TASK DETAILS
Among the entries below, only the lines starting at the one with "The target is a" and ending at the one with "The two are", both included, are to be printed exactly.

### PROVIDED RECORDS

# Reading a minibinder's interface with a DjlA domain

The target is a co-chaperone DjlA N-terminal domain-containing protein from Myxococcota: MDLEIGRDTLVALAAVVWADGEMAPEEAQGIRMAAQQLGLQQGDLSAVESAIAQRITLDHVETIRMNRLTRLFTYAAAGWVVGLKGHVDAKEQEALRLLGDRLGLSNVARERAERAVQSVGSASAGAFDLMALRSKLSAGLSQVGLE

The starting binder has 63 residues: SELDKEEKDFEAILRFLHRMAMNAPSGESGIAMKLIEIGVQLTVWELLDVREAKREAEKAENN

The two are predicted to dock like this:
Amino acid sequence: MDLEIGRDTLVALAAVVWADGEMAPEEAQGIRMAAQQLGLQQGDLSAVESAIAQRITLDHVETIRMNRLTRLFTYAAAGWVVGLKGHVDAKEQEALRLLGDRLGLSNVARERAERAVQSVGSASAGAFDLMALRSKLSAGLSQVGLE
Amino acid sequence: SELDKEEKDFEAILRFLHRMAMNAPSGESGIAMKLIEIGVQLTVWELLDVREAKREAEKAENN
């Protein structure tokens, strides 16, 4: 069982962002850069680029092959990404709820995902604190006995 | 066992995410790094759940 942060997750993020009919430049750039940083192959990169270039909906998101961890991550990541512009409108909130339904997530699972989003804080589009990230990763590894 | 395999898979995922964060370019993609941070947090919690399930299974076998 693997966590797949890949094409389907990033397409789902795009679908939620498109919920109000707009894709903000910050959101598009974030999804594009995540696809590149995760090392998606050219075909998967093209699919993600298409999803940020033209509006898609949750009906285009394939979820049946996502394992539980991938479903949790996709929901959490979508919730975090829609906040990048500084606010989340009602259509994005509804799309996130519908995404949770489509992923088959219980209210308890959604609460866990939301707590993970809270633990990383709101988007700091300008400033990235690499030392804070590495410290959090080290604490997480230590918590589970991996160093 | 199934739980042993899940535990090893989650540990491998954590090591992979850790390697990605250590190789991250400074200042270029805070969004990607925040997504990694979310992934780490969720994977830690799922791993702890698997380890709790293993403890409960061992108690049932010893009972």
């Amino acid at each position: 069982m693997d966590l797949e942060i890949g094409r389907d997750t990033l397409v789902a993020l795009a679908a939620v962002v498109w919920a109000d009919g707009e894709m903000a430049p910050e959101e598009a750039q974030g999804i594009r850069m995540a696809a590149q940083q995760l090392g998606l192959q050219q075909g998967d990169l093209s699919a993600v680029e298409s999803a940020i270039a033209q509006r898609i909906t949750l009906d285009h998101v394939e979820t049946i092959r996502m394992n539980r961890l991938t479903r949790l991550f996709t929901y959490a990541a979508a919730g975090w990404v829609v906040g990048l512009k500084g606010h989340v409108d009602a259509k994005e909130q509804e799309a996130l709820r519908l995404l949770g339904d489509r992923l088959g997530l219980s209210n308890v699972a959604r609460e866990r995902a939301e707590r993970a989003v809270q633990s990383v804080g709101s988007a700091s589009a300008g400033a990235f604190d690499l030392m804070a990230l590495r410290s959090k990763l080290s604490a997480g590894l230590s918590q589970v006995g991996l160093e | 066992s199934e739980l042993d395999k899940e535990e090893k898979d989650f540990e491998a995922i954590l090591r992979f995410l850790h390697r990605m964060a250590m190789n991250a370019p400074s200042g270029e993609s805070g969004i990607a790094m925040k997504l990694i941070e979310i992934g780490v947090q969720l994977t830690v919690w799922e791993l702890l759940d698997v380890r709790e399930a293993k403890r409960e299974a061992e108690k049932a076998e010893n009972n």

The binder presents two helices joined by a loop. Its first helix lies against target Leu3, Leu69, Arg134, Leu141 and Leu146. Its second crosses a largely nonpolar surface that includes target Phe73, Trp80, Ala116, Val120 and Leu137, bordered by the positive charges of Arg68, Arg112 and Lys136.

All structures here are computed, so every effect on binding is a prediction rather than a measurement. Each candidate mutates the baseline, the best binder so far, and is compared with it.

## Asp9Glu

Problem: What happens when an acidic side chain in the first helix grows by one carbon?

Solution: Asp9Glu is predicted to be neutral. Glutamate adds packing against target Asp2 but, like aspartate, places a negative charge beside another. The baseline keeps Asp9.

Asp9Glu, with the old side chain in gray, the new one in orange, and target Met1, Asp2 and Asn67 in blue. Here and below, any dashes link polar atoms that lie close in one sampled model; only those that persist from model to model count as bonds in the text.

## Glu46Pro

######
### PROVIDED RECORDS

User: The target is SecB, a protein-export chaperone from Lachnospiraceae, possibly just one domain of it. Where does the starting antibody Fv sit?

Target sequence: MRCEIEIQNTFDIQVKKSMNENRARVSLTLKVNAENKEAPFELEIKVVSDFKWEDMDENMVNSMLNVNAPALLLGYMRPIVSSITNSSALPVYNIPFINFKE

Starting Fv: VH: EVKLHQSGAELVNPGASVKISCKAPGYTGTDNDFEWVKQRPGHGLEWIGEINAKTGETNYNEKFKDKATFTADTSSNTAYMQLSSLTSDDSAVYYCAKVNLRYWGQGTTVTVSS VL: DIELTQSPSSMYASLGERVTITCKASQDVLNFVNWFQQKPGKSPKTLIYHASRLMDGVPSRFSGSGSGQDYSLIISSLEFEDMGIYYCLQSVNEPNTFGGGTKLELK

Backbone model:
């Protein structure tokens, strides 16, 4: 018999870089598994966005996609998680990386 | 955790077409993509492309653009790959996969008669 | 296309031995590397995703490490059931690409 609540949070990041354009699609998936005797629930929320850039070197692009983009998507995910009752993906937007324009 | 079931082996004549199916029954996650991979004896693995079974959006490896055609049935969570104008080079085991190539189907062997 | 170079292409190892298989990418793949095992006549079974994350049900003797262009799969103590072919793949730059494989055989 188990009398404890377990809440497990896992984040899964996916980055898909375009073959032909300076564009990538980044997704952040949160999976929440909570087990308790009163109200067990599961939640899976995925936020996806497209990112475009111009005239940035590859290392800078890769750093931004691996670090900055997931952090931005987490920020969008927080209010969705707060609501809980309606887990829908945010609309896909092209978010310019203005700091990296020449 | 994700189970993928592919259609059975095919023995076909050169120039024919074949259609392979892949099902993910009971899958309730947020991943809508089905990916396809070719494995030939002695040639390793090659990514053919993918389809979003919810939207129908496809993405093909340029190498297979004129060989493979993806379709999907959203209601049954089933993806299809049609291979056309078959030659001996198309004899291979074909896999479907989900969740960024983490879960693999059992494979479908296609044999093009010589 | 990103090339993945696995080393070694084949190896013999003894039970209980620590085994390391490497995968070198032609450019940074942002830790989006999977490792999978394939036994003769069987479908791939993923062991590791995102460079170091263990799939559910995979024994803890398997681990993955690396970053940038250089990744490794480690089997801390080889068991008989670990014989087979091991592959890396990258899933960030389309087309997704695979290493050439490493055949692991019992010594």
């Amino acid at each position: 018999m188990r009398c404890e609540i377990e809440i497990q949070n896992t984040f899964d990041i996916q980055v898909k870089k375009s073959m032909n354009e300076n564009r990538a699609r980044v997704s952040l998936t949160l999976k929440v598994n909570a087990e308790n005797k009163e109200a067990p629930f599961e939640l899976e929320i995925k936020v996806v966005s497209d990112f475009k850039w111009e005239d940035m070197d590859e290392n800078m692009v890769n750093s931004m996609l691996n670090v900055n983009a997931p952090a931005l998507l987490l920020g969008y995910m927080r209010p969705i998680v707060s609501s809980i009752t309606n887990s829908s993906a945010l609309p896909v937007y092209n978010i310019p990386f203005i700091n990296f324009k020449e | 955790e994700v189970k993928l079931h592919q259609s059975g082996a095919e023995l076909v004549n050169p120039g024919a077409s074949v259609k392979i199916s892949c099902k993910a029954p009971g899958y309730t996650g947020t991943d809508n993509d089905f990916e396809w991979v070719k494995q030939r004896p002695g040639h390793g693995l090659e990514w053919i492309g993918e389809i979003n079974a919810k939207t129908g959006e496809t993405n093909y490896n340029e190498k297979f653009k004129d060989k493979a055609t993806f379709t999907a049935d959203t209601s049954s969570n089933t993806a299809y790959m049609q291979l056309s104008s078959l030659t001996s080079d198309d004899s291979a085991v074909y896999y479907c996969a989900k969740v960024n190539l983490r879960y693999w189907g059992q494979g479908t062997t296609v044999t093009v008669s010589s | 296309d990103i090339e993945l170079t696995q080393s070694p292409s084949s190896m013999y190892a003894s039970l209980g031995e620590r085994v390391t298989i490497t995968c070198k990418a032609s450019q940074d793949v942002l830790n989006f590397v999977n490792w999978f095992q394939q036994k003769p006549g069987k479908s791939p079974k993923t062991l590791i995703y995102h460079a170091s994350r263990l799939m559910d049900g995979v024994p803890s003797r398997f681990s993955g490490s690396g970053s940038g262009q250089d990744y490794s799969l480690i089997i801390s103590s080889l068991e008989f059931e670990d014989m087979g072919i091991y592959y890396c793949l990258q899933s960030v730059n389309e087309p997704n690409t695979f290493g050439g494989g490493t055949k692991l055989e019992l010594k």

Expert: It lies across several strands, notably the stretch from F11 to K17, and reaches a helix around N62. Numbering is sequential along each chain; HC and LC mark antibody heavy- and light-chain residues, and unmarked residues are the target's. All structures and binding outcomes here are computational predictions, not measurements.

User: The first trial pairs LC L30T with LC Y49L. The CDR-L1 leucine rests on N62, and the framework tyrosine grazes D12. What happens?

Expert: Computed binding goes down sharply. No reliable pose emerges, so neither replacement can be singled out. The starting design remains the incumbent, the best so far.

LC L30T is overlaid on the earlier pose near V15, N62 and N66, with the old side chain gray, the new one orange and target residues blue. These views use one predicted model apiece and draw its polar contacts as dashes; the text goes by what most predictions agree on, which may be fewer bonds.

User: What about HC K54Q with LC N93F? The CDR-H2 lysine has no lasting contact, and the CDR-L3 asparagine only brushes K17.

######

ANSWER TO THE PROBLEM
The target is a co-chaperone DjlA N-terminal domain-containing protein from Myxococcota: MDLEIGRDTLVALAAVVWADGEMAPEEAQGIRMAAQQLGLQQGDLSAVESAIAQRITLDHVETIRMNRLTRLFTYAAAGWVVGLKGHVDAKEQEALRLLGDRLGLSNVARERAERAVQSVGSASAGAFDLMALRSKLSAGLSQVGLE

The starting binder has 63 residues: SELDKEEKDFEAILRFLHRMAMNAPSGESGIAMKLIEIGVQLTVWELLDVREAKREAEKAENN

The two are predicted to dock like this:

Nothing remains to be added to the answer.